We have a complex AWS organization with many accounts. I need to allow web browser access to an S3 HTML bucket that is limited to the VPN private IP subnet users only.
I created a VPC Interface endpoint and gave it a Route 53 alias. It's in a private subnet in a VPC in one of the accounts. In theory I think it should work from anywhere, given the security groups/NACL allow it, because the interface is just translates to a private IP. The route works according to the Route 53 check.
I have the bucket set up with access allowed from the VPC endpoint in the bucket policy, and ListBucket and GetObject allowed.
There is an index.html at the root of the bucket.
My Route 53 alias is foo.test.company.com
and it points to the vpce DNS name.
When I enter foo.test.company.com
into the browser I get a timeout. But there is information missing, i.e. the name of the bucket and the key. How do I include that in the url?
I believe that Route 53 is getting my correct private IP address because I can access privately named hosts in the account with my browser.

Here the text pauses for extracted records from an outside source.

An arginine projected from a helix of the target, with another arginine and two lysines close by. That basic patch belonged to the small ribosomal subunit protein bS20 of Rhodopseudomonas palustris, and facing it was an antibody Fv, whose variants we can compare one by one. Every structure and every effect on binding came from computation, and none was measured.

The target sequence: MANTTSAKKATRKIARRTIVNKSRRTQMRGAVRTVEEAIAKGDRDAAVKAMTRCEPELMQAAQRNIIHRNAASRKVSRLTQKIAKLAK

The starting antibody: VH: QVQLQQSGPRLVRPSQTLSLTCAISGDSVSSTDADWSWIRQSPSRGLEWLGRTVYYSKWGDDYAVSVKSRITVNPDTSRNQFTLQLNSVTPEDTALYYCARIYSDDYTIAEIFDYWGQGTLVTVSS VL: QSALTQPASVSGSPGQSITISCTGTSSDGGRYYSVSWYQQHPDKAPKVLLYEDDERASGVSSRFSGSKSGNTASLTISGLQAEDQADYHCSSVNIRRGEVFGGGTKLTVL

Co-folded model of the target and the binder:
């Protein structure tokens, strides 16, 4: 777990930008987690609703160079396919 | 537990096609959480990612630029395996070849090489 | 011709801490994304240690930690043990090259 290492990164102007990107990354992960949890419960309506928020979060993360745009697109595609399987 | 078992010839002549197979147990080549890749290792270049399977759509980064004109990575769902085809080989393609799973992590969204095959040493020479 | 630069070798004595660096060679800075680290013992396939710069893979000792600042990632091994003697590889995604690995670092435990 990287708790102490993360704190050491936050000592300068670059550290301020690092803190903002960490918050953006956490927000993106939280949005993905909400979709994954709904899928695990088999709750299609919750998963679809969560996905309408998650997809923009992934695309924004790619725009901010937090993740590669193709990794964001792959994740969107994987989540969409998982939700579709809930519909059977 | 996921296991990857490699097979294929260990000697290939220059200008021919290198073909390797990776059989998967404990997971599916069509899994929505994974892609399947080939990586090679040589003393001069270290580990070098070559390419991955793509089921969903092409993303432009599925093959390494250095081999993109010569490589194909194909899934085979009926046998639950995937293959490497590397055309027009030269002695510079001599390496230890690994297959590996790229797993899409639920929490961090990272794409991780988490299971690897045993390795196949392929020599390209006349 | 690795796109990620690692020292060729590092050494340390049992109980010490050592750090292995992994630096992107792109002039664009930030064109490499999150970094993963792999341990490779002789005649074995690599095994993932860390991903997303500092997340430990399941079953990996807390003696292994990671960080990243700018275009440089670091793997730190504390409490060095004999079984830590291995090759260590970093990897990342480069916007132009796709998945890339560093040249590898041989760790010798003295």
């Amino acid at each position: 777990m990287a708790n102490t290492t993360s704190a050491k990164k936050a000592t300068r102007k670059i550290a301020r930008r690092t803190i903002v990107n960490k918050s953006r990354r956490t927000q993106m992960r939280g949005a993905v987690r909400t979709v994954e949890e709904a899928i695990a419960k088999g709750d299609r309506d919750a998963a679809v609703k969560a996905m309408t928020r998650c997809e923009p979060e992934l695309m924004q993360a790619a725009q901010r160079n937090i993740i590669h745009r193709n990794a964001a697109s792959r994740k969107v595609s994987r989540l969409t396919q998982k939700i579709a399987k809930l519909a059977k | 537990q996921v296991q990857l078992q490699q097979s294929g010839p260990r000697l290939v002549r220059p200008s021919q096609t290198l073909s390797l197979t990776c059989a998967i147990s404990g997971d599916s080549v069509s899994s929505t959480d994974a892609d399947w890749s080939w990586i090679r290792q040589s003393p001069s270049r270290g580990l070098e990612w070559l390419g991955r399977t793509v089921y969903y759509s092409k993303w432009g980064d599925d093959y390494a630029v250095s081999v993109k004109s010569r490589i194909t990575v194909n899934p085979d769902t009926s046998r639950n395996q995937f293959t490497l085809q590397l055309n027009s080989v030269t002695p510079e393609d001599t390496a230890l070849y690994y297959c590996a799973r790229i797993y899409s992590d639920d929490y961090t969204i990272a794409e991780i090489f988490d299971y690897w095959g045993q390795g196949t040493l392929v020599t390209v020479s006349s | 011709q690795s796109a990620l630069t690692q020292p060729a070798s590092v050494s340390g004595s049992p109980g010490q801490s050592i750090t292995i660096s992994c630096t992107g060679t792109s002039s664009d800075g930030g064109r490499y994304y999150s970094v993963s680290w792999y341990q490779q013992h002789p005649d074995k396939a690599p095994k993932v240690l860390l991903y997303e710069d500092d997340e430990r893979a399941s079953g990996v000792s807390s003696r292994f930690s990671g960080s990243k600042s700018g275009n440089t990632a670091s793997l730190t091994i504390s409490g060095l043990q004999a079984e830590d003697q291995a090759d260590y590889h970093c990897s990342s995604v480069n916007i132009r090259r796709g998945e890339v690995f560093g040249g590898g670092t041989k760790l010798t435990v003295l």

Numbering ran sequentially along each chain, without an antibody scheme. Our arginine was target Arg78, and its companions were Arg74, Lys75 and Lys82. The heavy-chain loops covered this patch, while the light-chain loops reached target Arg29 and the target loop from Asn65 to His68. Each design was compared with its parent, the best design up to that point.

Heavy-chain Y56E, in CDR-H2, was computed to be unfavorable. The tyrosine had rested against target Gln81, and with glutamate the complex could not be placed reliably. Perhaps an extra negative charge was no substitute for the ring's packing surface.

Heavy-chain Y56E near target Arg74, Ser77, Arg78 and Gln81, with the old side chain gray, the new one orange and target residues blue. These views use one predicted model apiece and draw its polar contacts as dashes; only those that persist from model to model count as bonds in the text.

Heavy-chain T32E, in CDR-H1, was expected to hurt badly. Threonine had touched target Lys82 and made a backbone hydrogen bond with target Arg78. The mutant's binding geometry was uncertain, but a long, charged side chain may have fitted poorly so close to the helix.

Of course I will add the VPN private subnet to the bucket conditions for production, but for now I just allow based on the VPC endpoint condition.
Any ideas?
CodePudding user response:
Sadly you can't do this. Website s3 endpoints are only accessible from the internet. You can't access them from any private subnet, unless you do this through NAT over the internet.
The only solution is to not to use s3 for hosting your private website not meant for internet access.
CodePudding user response:
You can add a bucket policy that limits access to the Public IP address that traffic from the VPN would appear to come from.
To explain...
Let's say that you are on the VPN and you access https://dilbert.com/. Your request will 'appear' to come from the IP address of the router that connects your VPN to the Internet. You can see this by going to https://icanhazip.com/ -- it will show the IP address that you 'appear' as on the Internet.
All requests from the VPN will come from this same IP address because they all go through the same router. Therefore, you can create a Bucket Policy that grants access to requests coming from that specific IP address. No VPC endpoints/interfaces/domain names required.